Other companies and countries have responded by committing approximately $9.6 trillion in investments to US industry under the Trump White House. However, the tangible benefits remain unclear. Manufacturing plants take years to build—and will face higher input costs due to tariffs—before American jobs are added and production begins. Many of these investments are non-binding, multi-year commitments, raising questions about their durability. These realities suggest that investment commitments are unlikely to deliver the long-term economic revival promised.

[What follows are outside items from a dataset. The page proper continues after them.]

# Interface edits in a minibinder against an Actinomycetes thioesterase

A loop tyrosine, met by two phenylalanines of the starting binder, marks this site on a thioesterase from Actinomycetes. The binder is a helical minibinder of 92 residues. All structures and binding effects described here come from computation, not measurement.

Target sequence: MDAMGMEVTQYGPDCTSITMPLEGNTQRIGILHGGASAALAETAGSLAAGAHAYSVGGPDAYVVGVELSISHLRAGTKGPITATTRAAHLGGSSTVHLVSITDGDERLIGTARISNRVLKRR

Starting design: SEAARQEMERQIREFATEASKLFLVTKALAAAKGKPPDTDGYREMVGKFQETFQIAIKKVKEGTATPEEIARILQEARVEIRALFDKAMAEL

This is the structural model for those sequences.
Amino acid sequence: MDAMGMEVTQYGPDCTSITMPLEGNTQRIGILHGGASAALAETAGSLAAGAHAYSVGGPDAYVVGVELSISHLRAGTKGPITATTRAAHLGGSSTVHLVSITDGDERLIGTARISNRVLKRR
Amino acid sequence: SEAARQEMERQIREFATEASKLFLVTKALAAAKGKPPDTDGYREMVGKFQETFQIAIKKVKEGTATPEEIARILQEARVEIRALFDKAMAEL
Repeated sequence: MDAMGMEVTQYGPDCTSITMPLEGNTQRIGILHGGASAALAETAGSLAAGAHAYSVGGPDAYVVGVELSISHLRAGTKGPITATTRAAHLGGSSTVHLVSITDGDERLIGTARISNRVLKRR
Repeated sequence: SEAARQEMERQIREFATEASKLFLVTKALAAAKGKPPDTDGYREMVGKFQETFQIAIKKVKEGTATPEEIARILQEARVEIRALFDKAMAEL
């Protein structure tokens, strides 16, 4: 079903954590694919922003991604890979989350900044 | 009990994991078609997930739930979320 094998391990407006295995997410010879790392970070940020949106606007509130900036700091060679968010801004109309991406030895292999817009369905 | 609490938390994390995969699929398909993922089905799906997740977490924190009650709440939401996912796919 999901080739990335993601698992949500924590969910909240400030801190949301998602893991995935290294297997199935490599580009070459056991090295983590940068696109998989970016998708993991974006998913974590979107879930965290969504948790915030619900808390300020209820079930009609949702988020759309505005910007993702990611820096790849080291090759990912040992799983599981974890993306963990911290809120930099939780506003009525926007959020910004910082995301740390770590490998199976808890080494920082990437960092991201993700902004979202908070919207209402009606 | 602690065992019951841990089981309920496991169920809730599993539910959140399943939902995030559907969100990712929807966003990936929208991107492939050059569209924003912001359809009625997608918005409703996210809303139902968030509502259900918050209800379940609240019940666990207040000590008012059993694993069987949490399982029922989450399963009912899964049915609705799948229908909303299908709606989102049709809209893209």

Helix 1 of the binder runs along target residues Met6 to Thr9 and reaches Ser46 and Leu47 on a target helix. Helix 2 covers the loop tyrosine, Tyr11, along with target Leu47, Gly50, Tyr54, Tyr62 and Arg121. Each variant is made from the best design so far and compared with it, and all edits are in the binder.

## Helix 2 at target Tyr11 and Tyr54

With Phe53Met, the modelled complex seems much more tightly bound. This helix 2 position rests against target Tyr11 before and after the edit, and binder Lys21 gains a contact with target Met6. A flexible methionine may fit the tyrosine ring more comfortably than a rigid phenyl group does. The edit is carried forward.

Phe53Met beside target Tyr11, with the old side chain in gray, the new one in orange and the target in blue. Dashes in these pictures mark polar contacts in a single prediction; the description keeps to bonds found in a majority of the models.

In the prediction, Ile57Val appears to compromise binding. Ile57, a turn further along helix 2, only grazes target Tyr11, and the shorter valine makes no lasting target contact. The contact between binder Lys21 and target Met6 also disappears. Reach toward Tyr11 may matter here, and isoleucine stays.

The last reason the Trump Administration should not make tariffs a permanent economic feature is that they increase government intervention, picking ‘winners’ and ‘losers’ among industries and undermining free-market efficiency. Trump’s tariff regime is predominantly designed to benefit American manufacturing; however, federal policy should not benefit the 8% of the American workforce employed in manufacturing at the expense of the broader economy and long-term growth. 

Granting the federal government this power creates a precedent for politically motivated tariffs in the future. The same manufacturers that cheer tariffs today won’t be too happy if Democrats use them down the road to favor green energy firms over automakers. 

The Trump Administration’s long-term tariff policy remains unclear, especially in light of the Supreme Court’s 6-3 ruling in February that the President lacks authority to impose tariffs under the International Emergency Economic Powers Act. But that doesn’t automatically mark a tariff rollback—Trump has made it clear that his administration is exploring other legal avenues to impose tariffs. 

Short-term investment headlines following tariff announcements may give Trump a PR win, but they won’t create lasting economic growth, including in middle America. Ultimately, the administration should remember that sustained prosperity comes from policies that embrace free-market principles—the very system that has lifted billions out of poverty globally. 

Ironically, Democrats’ opposition to Trump’s tariffs in the name of free markets echoes the Republican playbook of decades past.